Девочкой он меня называл давно. Когда у нас все было замечательно и мы очень редко с ним спорили. «Моя девочка», — так звал он меня буквально год назад. А сейчас я для него бывшая жена, он для меня — предатель-муж.
— Ты случайно головой нигде не стукнулся?
— Мелисс, слушай меня внимательно и, пожалуйста, принимай все всерьез, потому что я не шучу. Со своей семьей, кто бы ни был, на связь не выходи. Ни с кем не разговаривай. Ни в коем случае. Они тебя погубят, в болото затянут. Как это пытались сделать несколько лет назад...

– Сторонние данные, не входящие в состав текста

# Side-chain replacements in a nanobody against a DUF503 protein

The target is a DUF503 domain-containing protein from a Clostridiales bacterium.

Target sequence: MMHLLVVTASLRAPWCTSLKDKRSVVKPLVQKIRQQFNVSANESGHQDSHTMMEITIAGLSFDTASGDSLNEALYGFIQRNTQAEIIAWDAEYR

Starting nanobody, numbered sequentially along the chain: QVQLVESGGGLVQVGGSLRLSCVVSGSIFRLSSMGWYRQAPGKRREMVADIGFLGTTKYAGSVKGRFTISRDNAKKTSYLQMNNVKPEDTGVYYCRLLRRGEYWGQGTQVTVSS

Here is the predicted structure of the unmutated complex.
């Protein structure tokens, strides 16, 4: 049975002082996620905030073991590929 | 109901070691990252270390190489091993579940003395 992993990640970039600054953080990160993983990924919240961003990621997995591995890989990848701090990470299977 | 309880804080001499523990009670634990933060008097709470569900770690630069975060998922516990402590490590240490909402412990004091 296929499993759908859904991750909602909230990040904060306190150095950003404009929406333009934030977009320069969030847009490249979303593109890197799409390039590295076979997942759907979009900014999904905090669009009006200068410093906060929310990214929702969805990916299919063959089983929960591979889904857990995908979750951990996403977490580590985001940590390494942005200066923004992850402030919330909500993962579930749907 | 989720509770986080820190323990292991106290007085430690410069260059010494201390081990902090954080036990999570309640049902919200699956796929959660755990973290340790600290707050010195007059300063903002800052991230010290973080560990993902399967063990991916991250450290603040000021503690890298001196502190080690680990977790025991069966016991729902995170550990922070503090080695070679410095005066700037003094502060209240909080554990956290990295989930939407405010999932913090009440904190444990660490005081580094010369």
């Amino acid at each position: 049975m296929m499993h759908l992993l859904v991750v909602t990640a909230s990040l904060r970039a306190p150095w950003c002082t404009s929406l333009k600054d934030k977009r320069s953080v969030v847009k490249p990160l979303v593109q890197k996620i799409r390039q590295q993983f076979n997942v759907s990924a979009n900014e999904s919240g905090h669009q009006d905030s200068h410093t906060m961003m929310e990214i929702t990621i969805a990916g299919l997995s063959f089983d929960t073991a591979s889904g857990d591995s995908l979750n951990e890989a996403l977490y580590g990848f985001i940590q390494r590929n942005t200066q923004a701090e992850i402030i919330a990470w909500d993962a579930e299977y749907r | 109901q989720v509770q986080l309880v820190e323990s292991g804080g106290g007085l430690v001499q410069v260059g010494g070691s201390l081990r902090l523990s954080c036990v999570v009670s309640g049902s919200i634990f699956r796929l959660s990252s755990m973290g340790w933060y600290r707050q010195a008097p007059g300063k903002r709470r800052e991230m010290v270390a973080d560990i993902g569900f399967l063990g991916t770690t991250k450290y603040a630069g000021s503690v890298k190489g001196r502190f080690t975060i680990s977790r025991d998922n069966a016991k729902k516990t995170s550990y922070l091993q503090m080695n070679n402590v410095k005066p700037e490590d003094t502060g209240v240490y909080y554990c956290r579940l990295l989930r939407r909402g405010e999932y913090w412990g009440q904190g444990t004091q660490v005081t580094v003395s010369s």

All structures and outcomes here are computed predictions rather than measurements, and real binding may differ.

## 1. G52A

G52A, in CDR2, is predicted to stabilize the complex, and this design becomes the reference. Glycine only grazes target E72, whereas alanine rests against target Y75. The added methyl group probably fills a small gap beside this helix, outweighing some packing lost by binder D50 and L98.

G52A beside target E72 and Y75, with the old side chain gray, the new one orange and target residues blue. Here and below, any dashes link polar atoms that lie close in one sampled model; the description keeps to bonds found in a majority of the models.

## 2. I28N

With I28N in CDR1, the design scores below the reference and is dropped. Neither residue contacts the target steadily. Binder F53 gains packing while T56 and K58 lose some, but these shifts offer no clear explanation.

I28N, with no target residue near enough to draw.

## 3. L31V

— Ты забыл, кажется, — перебиваю его речь. — Забыл, как я из-за тебя ушла из дома, вычеркнув их? Вот как раз несколько лет назад... Я выбрала тебя и свалила, сжав твою руку. Потому что была по уши влюблена. А сейчас... Сейчас у меня, естественно, никого нет. С кем я могу общаться из своих? Да на хрен я им вообще нужна? У каждого своя жизнь. У меня, как видишь, своя, — развожу я руки в стороны. — Демид, хватить мне нервы трепать. Пожалуйста, уйди отсюда. И больше никогда не появляйся, потому что видеть тебя нет ни капли желания!

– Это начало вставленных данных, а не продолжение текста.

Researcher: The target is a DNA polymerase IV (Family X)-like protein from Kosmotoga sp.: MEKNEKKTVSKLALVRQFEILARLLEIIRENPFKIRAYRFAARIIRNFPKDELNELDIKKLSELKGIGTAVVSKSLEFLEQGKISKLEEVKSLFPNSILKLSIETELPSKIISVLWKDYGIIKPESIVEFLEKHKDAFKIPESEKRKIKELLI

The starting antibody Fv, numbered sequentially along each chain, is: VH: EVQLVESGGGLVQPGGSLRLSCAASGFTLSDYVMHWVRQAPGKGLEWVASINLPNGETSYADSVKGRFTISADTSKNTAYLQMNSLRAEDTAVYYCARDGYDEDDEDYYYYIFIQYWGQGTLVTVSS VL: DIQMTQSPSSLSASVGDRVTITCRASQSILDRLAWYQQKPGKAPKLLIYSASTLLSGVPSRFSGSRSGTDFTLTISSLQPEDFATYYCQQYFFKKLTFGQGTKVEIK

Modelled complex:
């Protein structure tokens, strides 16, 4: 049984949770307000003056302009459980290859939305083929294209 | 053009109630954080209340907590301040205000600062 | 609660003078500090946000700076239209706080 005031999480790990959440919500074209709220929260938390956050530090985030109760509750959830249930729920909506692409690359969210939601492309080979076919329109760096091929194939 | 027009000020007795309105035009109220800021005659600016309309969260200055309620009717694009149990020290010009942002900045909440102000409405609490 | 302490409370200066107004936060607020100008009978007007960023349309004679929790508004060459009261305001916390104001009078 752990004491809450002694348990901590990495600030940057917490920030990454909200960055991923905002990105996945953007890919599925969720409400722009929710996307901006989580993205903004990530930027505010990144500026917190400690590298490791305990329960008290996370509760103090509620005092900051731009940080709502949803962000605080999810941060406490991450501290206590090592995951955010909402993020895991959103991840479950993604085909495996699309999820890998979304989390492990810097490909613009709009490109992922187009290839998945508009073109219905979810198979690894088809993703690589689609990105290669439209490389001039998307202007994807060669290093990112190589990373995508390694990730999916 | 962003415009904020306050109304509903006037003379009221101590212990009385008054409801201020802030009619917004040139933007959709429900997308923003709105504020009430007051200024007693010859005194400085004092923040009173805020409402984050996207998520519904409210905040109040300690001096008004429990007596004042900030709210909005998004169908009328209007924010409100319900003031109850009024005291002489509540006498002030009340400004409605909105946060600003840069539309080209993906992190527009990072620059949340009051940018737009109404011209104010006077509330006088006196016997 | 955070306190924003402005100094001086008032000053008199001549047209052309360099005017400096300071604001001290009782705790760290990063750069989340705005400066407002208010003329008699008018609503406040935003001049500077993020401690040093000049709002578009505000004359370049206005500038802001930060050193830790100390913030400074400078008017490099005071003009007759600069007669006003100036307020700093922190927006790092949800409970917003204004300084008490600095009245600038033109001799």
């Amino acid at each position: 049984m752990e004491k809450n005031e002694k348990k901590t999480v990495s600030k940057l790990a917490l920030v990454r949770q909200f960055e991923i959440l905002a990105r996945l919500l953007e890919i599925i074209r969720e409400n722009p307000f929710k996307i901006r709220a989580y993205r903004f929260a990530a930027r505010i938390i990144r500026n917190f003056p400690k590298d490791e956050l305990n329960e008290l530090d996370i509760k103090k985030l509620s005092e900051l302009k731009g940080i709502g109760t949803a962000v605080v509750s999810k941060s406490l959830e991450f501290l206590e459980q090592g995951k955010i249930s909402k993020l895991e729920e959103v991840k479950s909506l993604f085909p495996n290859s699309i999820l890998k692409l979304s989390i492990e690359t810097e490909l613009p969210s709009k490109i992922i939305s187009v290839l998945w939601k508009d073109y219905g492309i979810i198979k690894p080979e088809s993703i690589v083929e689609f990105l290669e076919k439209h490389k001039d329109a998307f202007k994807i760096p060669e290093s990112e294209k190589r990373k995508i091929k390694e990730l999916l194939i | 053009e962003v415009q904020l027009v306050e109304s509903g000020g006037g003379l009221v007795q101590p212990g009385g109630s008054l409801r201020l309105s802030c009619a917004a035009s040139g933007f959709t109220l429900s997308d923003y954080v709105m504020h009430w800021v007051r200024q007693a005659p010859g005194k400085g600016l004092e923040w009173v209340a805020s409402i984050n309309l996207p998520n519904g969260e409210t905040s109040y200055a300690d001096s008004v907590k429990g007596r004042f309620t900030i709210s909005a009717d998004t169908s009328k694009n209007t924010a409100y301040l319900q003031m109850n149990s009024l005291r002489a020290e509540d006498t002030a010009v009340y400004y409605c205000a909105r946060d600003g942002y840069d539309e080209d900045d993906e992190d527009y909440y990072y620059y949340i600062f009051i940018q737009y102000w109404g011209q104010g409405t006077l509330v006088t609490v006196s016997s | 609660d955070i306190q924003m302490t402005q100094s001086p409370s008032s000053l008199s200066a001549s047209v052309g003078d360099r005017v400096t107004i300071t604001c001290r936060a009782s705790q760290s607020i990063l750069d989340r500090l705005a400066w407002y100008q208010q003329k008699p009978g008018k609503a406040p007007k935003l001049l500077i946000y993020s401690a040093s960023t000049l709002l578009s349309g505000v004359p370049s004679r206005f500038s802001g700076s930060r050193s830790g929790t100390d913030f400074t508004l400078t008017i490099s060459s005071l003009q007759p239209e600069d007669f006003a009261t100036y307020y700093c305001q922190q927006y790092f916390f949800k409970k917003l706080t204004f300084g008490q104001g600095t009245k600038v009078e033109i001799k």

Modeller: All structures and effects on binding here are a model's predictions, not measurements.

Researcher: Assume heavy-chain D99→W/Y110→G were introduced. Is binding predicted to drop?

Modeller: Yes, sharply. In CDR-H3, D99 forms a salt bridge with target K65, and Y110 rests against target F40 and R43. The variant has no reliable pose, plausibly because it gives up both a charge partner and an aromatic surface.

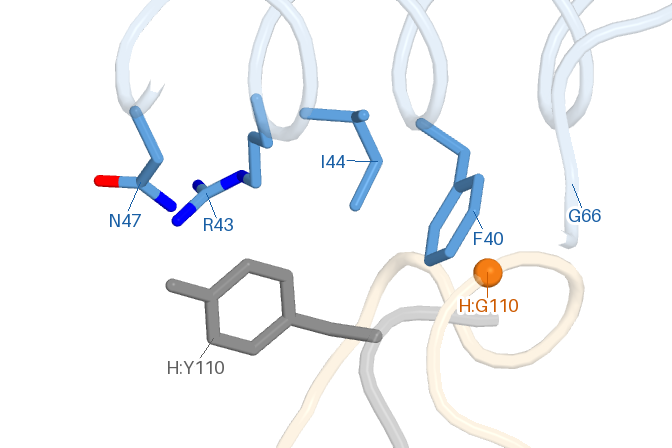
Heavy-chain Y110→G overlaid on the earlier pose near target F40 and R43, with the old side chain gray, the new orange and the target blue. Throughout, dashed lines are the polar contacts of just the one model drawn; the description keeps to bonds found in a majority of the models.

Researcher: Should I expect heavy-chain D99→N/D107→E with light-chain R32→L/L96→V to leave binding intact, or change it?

Еще чуть-чуть — и я сорвусь. Еле держусь, чтобы не наорать. Да, цежу сквозь зубы, но голос не повышаю. Все же восхищаюсь своим терпением и умением держать лицо при необходимости. А как только Барский уйдет, я буду ныть в подушку. Я его не простила, но и не разлюбила. Сердце стучит как ненормальное.